The disabling effects of the disease may make it physically hard to carry a pregnancy. Muscle weakness and coordination problems may increase the likelihood for falls. Fatigue may worsen. Wheelchair dependence may increase the risk for urinary tract infections. There is no evidence that MS causes infertility. Studies have shown that pregnancy, delivery, and rate of birth defects are not majorly different in women with MS compared with those without MS.
Many of the medicines used to treat MS may have adverse effects on a fetus. It is important to talk with your healthcare provider if you are thinking about pregnancy or if you become pregnant. Your healthcare provider will discuss the risks and benefits of the various medicines with you, including any possible effects on your baby and your MS.
During pregnancy, you will need close monitoring to keep track of the disease and the health of the fetus. You may need more frequent prenatal visits. There is no established treatment that alters the course of MS. But you may be given medicines such as steroids and anti-inflammatory drugs. Consult your healthcare provider for more information.
Supportive treatment and rehabilitation for MS are especially important during pregnancy. Rehab varies depending on your symptoms. But it may help with the following:
Doing normal activities of daily living (ADLs)
Maintaining independence
Getting family involved
Using assistive devices (for example, canes, braces, and walkers)
Setting an appropriate exercise program to promote muscle strength, endurance, and control
Re-establishing motor skills
Improving communication skills if you have trouble speaking because of weakness or lack of coordination of face and tongue muscles
Managing bowel or bladder incontinence
Providing cognitive retraining
Adapting the home environment for safety and usability
During labor, you may not have pelvic sensation, and you may not feel pain with contractions.
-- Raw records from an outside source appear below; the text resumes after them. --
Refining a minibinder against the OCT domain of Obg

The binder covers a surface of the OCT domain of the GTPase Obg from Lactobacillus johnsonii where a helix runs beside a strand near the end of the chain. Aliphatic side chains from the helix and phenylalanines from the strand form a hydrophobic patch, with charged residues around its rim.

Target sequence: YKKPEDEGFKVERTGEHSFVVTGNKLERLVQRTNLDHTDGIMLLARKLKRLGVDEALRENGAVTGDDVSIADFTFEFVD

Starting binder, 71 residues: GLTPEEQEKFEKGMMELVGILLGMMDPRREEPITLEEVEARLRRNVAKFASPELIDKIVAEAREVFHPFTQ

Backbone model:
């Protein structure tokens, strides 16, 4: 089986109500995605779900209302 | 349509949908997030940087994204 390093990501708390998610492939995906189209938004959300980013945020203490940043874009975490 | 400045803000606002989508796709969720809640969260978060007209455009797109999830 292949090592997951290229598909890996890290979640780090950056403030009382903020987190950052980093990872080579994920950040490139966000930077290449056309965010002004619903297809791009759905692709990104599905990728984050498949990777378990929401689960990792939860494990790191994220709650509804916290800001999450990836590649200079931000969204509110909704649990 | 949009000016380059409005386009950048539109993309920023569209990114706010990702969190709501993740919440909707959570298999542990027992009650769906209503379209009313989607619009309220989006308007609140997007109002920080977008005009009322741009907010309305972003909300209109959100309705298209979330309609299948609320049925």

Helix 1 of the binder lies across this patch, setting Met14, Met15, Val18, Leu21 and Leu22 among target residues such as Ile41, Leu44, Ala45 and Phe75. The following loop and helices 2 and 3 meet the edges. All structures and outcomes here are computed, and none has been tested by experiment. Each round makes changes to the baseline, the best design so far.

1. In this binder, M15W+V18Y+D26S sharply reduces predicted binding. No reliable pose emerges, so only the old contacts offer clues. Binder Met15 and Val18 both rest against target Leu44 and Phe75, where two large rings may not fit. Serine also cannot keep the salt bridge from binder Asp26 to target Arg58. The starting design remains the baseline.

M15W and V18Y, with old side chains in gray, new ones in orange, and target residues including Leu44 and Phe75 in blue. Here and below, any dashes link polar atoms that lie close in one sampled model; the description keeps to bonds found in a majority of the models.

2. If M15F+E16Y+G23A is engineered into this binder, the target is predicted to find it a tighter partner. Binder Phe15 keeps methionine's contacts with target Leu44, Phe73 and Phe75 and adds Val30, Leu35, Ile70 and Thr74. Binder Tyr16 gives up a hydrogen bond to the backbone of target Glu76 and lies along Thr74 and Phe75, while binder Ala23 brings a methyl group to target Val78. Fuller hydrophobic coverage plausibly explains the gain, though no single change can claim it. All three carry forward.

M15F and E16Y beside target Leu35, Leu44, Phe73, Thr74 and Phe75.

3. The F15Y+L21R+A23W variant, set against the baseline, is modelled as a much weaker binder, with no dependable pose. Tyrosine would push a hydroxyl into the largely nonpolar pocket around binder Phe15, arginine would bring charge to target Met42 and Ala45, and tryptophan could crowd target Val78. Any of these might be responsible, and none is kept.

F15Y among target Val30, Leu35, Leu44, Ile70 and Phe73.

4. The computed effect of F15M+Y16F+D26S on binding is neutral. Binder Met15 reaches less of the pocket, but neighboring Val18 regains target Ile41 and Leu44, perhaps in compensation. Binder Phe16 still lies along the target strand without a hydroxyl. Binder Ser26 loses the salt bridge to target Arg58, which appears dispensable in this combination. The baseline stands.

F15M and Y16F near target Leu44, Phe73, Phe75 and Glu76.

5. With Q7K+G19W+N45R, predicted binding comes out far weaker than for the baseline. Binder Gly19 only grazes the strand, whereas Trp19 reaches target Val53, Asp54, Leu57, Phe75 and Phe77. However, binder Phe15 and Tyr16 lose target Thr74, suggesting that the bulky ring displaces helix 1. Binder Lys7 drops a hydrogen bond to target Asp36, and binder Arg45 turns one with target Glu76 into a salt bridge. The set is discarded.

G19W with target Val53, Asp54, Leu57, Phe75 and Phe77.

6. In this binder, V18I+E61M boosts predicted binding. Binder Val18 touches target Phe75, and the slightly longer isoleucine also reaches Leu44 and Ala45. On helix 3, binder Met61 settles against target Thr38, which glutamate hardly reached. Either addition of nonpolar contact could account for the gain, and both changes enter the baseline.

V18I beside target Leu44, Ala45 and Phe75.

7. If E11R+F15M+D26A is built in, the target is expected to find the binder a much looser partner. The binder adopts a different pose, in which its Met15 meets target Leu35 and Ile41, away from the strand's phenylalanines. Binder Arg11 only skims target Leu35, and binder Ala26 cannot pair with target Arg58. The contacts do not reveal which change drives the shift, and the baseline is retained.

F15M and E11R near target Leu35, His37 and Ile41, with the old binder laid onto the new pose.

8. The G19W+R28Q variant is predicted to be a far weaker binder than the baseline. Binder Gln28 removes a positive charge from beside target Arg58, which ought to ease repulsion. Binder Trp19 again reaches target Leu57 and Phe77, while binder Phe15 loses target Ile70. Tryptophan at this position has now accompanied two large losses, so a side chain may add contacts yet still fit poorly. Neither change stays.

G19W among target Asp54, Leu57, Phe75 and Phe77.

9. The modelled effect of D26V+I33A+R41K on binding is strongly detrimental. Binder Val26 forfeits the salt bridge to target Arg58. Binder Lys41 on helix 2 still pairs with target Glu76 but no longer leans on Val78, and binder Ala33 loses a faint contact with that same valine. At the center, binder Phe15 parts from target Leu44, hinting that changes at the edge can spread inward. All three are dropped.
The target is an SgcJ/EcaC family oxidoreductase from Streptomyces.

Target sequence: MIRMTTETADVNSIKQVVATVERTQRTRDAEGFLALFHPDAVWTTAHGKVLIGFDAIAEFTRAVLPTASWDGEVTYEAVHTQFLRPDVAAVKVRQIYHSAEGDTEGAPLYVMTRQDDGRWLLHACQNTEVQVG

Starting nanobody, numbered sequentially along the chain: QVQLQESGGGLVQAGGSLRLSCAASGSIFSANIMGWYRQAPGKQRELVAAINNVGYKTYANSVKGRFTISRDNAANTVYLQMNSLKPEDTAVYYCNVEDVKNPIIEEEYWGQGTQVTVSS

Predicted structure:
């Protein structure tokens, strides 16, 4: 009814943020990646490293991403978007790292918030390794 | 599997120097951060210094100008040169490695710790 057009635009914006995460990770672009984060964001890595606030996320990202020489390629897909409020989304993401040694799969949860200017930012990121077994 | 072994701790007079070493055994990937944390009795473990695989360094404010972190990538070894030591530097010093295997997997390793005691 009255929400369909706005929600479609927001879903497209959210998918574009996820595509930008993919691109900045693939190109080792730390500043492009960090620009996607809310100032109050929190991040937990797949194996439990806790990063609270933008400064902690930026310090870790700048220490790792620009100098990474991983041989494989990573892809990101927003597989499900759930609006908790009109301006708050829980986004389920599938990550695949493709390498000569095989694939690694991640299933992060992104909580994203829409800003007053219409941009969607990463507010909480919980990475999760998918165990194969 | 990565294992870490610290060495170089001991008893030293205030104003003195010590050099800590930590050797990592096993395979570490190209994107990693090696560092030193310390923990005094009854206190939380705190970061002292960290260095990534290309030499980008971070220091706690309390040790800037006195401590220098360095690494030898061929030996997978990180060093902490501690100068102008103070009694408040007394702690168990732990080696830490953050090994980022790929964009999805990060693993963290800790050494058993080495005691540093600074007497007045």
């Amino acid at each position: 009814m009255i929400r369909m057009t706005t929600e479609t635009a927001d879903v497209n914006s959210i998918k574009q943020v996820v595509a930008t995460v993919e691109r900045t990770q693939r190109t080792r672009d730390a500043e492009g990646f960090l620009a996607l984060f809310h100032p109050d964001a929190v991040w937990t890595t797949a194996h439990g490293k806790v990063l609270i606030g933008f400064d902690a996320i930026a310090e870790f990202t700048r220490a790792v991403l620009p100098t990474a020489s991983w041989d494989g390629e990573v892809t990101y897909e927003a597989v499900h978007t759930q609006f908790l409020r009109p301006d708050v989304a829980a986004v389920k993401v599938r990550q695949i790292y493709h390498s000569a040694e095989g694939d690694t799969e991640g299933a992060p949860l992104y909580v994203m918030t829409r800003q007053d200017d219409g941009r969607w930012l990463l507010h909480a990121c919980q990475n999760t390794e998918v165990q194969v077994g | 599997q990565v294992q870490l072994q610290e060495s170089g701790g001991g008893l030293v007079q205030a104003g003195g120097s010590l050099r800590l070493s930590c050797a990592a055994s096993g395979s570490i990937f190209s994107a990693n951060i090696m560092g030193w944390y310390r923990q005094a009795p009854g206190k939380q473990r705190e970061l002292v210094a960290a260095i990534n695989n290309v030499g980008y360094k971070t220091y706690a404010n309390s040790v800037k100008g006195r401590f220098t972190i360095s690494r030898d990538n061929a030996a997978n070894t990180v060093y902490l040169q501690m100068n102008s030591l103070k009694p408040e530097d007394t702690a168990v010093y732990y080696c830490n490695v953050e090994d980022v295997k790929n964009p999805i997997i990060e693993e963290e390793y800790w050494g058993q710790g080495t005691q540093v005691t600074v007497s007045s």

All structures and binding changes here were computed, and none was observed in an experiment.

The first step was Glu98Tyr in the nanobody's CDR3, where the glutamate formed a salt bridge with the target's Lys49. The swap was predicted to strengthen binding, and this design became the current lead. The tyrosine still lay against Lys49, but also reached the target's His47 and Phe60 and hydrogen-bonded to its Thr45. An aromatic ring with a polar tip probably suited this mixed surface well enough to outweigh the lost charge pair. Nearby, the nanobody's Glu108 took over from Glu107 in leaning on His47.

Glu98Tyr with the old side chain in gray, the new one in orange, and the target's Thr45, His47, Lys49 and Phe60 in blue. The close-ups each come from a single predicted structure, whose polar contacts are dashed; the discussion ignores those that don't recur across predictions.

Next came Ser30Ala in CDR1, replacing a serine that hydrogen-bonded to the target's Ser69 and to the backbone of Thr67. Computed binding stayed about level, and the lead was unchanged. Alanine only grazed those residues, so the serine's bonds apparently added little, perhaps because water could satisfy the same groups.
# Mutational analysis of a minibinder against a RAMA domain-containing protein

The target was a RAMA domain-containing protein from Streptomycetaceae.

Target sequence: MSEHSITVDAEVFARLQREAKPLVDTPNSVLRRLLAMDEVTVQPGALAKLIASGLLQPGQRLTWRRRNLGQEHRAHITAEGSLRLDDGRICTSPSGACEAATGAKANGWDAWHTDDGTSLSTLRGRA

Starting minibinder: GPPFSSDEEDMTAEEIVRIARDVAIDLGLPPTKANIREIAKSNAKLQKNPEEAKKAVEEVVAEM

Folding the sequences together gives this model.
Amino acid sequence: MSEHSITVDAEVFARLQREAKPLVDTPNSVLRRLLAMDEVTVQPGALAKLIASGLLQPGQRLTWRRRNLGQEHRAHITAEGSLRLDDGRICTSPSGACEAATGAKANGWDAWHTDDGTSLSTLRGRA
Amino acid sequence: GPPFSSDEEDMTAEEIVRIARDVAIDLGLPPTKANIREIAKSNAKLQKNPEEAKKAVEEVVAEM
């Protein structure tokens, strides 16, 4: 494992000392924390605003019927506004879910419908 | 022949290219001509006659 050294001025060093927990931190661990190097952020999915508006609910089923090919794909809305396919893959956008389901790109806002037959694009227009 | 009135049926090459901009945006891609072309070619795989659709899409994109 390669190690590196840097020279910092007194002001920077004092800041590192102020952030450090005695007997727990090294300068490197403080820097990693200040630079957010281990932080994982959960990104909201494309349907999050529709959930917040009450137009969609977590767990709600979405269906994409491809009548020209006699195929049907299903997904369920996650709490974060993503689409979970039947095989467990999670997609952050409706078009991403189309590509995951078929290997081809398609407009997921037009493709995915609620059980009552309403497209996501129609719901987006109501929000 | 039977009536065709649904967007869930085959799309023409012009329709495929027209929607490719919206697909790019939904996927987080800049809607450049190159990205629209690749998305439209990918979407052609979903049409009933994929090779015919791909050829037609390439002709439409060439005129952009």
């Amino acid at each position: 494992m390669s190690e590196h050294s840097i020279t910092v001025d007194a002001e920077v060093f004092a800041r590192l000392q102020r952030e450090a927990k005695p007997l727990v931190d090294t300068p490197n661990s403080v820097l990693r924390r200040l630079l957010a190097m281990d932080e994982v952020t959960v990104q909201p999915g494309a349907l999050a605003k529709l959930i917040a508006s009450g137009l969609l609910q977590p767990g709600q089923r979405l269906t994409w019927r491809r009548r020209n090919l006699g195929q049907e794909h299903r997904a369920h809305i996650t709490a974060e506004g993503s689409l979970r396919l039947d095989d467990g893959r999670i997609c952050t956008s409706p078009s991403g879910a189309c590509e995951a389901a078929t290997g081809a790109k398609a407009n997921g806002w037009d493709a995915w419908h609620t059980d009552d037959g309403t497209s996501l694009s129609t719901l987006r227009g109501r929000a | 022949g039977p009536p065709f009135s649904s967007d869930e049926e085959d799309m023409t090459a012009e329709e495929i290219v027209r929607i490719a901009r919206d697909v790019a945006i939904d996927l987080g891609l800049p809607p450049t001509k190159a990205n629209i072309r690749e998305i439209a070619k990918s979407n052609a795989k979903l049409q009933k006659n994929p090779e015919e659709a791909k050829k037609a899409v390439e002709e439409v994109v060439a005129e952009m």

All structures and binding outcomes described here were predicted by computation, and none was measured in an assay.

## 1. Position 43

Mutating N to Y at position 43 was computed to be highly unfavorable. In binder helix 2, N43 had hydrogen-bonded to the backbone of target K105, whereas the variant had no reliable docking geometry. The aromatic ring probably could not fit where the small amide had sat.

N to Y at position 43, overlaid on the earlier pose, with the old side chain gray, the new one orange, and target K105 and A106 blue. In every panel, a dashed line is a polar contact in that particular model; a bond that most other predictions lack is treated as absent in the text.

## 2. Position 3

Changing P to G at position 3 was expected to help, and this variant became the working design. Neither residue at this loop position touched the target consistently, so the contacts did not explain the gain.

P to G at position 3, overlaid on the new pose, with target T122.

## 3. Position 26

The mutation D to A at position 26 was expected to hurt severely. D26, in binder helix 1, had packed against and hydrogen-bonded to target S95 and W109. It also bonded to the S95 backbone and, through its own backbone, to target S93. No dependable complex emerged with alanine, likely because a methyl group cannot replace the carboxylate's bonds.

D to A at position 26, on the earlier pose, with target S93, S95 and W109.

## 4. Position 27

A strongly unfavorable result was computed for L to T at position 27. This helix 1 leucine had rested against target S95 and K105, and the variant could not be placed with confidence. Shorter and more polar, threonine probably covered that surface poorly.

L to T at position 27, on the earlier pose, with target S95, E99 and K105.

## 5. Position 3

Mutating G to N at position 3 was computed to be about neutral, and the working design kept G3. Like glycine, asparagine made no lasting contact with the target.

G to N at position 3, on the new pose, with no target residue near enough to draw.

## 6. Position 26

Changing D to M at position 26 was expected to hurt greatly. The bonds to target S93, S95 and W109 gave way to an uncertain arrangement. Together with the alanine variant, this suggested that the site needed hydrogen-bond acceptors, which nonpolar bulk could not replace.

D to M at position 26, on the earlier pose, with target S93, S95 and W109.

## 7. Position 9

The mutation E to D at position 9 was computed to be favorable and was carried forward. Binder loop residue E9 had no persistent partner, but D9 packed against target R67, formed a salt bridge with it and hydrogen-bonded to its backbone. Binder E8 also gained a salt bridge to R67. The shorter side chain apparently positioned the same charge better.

This may also make it hard to tell when labor starts. Delivery of the baby may be harder if you have MS. While labor itself is not affected, MS can affect the muscles and nerves needed for pushing. For this reason, you may need a cesarean section or delivery with the help of forceps or vacuum.
Call your healthcare provider if you have several of the classic symptoms of MS so that treatment can begin right away.
If you have MS and want to get pregnant, discuss the benefits and risks of a pregnancy with your MS specialist before becoming pregnant.
If you are pregnant and have MS, tell your healthcare provider as soon as possible.
There is no cure for MS. But there are many ways to help slow the progression of the disease and manage symptoms.
With MS, you may have long periods of remission of your symptoms.
Pregnancy is not ruled out just because you have MS. Pregnancy doesn't seem to speed up or worsen MS.
MS can make carrying a pregnancy harder. It may also make labor and delivery more difficult.
Tips to help you get the most from a visit to your healthcare provider:
Know the reason for your visit and what you want to happen.
Before your visit, write down questions you want answered.
Bring someone with you to help you ask questions and remember what your provider tells you.
At the visit, write down the name of a new diagnosis, and any new medicines, treatments, or tests. Also write down any new instructions your provider gives you.
Know why a new medicine or treatment is prescribed, and how it will help you. Also know what the side effects are.
Ask if your condition can be treated in other ways.
Know why a test or procedure is recommended and what the results could mean.
Know what to expect if you do not take the medicine or have the test or procedure.
If you have a follow-up appointment, write down the date, time, and purpose for that visit.
Know how you can contact your provider if you have questions.